Shattered Memories (The Mirror Sisters 3) - Page 66

My worst fear was that she was right.

“Thanks for helping me Saturday night,” I replied.

“Yeah, well, it wasn’t entirely unselfish. I told Rob, and he admitted the pills were stronger doses than he first described. Both he and Ben were terrified you’d do or say something.”

“I doubt that, but you’re crazy to play roulette with drugs, Marcy. Eventually, you’ll make a mistake like I did, and a lot of people will suffer. I know that sounds goody-goody, but that’s what reality is, goody-goody.”

She was silent. I glanced back and saw that Troy had gotten into his car and was driving away, probably for one of his frequent solo rides accompanied only by loneliness.

Just before dinner, my father called. I was alone, so I took it in our room.

“Hey, sweetheart, how are you doing?”

“Okay,” I said, hoping he wasn’t as perceptive as Mother, who could pick up an irregular note in our voices and pounce with questions.

“Good. So have you given thought to what I told you? We could come up Saturday. It’s the weekend before your Thanksgiving break, and we’ll take you to see Dr. Alexander.

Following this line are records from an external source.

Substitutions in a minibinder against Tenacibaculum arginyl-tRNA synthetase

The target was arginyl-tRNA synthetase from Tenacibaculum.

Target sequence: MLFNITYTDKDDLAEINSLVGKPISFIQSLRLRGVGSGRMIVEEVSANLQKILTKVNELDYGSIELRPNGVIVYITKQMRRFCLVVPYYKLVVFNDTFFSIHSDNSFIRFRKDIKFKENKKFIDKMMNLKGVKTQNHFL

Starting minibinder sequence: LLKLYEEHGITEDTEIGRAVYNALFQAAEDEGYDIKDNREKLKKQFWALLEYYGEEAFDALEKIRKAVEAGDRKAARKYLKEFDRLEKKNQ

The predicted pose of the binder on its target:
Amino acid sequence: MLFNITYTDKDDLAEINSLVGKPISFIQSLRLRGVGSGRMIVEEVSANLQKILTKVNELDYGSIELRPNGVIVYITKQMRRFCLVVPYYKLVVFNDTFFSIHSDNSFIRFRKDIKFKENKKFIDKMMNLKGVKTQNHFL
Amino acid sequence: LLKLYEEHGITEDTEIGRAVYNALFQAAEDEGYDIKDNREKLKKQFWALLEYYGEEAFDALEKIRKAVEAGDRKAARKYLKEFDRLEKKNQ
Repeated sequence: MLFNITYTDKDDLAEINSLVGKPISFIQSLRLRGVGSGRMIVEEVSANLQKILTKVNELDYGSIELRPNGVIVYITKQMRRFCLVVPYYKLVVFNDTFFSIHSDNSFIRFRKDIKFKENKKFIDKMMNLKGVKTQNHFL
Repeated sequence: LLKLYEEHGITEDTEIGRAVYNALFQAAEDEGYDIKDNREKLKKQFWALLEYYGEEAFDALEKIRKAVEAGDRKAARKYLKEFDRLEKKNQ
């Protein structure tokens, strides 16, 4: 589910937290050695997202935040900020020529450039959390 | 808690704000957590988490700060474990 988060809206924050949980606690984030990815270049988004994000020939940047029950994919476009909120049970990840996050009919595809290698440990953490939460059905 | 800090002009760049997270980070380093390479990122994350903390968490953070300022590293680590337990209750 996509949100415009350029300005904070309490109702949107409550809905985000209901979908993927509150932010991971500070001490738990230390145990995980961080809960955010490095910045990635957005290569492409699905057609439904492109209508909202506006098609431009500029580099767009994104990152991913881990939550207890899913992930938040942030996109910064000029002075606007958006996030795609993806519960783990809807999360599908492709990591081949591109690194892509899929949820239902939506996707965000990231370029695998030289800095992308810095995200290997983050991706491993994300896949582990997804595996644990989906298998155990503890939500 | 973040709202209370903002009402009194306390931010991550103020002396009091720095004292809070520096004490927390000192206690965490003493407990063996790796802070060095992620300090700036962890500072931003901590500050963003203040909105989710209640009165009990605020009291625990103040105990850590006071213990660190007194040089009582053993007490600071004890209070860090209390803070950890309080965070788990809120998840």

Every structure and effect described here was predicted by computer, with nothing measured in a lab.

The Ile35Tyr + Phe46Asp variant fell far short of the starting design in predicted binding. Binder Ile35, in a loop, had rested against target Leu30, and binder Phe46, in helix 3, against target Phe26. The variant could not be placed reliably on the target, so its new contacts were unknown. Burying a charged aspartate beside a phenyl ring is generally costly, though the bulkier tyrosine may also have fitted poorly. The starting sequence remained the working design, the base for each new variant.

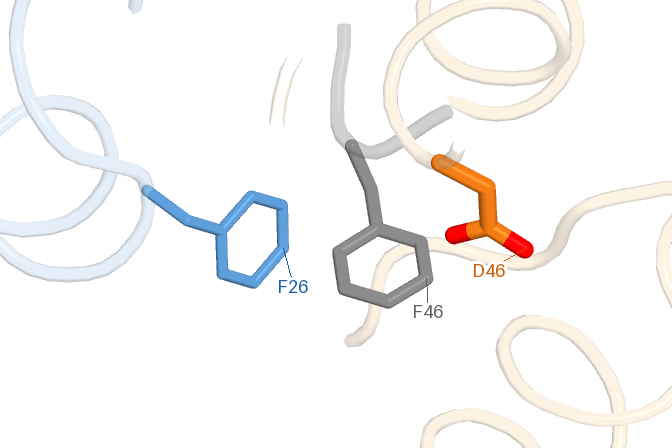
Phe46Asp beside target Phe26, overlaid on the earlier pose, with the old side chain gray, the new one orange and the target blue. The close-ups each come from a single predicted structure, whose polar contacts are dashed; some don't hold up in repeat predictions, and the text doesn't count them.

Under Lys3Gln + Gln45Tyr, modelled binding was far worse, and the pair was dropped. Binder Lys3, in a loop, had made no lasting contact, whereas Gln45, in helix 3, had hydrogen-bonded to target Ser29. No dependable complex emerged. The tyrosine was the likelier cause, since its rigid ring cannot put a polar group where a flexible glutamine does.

She’ll see you on Saturday at her home office, like I said.”

“We??

?

“I’ll bring Dana along to meet you. She’s very excited about it. Before you ask, she knows why I’m coming to get you, so there’ll be no awkward moments.”

“Of course there will. For me,” I said. He was quiet. “But I’ll get over it,” I said.

“Dana’s very bright, sensitive, and compassionate.”

“I don’t know, Daddy. I don’t know if I’m ready for this . . . Haylee coming home.”

“Well, as I told you, that’s part of what Dr. Alexander wants to know. If anything, she doesn’t want to create new problems or set back the progress both you and Haylee are making.”

“Progress,” I said. He was quiet again. I was tempted to tell him how terrible my first date since my abduction had gone and how much it had reinforced my rage, but he would probably tell me that was more reason to want to see Dr. Alexander. Who else could better understand?

Maybe that was true. Maybe I’d only be hurting myself by refusing to go along with the plan.

“I know this is hard,” he said, “but . . .”

“I’ll go,” I said. “What time will you be here?”

“Is ten too early? You, Dana, and I can have a little lunch before you visit with Dr. Alexander.”

“No, that’s fine.”

“Great. We’ll see you then,” he said. I didn’t miss the way he said we. There was a new we in his life. Would there ever be one in mine?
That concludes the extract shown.